Вот только за какой? Многие думали, что не стоит связываться с угрянскими князьями, которые уже один раз обманули вятичей. Увезя сестру «волховной хитростью», Лютомер показал, что не желает этого родства. А если так, то девушку, скорее всего, за год выдали замуж: она и тогда уже была в самой поре. Ездить за ней – только зря позориться, а лишний позор, как единогласно высказали родичи Чернавы, Ярогневу ни к чему.
После неудачного похода на Дон, как многие находили, куда уместнее было бы поискать невесту у саваров или саварян – славянских поселенцев лесостепи, живших во владениях хазарского кагана.

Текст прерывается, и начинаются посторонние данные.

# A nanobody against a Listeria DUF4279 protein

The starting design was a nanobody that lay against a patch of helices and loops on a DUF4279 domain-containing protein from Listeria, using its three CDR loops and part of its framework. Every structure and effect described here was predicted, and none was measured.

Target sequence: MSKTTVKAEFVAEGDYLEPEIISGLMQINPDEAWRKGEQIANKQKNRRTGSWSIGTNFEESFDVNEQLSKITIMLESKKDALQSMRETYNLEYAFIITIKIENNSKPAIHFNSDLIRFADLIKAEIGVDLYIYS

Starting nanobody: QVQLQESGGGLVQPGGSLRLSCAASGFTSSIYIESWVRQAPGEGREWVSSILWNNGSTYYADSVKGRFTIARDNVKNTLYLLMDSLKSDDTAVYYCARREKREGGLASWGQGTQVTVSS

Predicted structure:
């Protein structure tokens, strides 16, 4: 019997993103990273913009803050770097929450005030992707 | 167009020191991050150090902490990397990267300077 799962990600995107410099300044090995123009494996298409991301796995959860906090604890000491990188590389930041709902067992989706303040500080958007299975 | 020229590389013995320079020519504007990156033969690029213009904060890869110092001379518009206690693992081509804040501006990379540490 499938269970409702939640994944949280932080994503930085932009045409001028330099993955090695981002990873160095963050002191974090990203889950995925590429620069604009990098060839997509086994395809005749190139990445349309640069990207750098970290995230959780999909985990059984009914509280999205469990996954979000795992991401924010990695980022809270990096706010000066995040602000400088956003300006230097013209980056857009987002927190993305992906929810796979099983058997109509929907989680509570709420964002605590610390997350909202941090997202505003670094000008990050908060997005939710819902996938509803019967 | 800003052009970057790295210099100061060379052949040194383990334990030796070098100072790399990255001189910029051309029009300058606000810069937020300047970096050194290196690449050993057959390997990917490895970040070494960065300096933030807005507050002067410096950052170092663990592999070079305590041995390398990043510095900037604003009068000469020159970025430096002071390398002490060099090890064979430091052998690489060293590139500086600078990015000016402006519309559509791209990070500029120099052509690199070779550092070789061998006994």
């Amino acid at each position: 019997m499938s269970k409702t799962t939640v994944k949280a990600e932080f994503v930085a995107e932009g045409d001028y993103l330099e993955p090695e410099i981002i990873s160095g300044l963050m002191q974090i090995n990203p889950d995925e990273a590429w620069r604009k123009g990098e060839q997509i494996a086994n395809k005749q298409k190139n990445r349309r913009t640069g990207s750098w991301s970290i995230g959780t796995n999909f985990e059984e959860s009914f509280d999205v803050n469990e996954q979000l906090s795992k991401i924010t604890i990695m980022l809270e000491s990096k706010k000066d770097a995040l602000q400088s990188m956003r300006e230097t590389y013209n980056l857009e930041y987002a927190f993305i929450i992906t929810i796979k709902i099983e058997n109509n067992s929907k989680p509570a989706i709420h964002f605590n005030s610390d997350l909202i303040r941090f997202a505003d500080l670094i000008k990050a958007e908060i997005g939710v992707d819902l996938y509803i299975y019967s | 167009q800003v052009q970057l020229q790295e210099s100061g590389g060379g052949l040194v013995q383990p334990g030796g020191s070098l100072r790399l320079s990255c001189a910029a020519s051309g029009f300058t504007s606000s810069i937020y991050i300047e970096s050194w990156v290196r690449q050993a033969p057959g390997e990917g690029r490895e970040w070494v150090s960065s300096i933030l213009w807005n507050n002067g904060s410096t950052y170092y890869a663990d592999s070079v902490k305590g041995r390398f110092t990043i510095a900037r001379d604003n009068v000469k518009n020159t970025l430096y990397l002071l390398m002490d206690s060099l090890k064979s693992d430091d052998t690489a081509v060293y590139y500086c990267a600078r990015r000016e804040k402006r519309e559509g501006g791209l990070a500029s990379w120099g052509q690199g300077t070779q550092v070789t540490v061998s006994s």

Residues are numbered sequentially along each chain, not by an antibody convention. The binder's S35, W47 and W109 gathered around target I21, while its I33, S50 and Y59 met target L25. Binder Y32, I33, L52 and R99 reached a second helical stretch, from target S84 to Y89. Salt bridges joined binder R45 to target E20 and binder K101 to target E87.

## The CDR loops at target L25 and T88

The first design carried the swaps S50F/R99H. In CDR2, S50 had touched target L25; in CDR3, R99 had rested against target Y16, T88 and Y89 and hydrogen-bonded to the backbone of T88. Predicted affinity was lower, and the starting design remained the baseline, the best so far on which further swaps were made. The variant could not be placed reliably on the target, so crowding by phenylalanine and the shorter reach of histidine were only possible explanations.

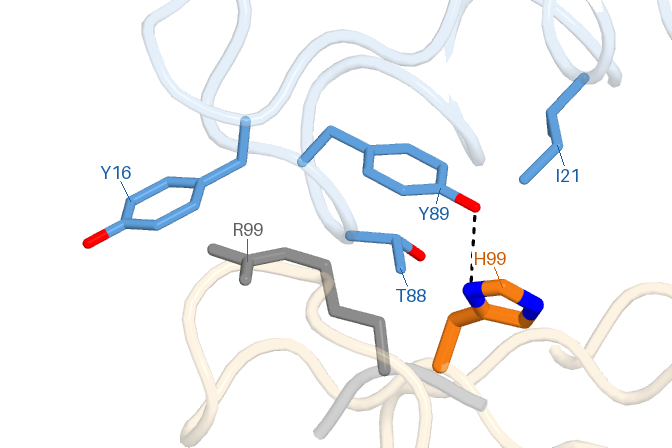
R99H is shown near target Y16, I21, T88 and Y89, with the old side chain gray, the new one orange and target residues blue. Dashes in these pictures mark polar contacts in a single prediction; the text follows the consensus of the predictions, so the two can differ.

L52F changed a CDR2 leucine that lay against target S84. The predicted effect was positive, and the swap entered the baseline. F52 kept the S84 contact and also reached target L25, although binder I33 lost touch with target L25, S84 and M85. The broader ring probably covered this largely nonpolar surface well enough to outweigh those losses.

Этим вятичи обеспечили бы себе защиту от немилости хазар и выходы на торговые пути. Предложить им было что, и сидеть на мехах, не имея возможности выменять их на серебро и шелка, просто глупо.
Но напрасно убеждали Ярко мудрые родичи. Он видел своей женой только Молинку угрянскую и требовал, чтобы сваты выезжали немедленно. Мучимый стыдом от попреков Доброслава и желанием поскорее увидеть невесту, он сам собрался в поход.
А через несколько дней после ссоры в Гостилов явился хазарский бек по имени Гацыр со своими людьми – чтобы забрать обещанную невесту.
И Доброслав, и Ярко понимали: это отличный случай добиться дружбы хазар. Родом не хазарин, а савар, лет тридцати, Гацыр‑бек был светлокожим, рыжеволосым и голубоглазым, а славянский язык знал почти как родной – савары и саваряне‑славяне почти все знали оба языка, постепенно смешиваясь между собой. Одетый в кафтан ярко‑синего шелка, опоясанный поясом в серебряных накладках, в рыжих кожаных сапогах, в островерхой шапке, крытой узорным шелком, с меховыми отворотами, похожими на уши, – их можно было опустить, прикрывая шею от холодного ветра, – он выглядел так, будто вышел из песни, и женщины против воли на него заглядывались.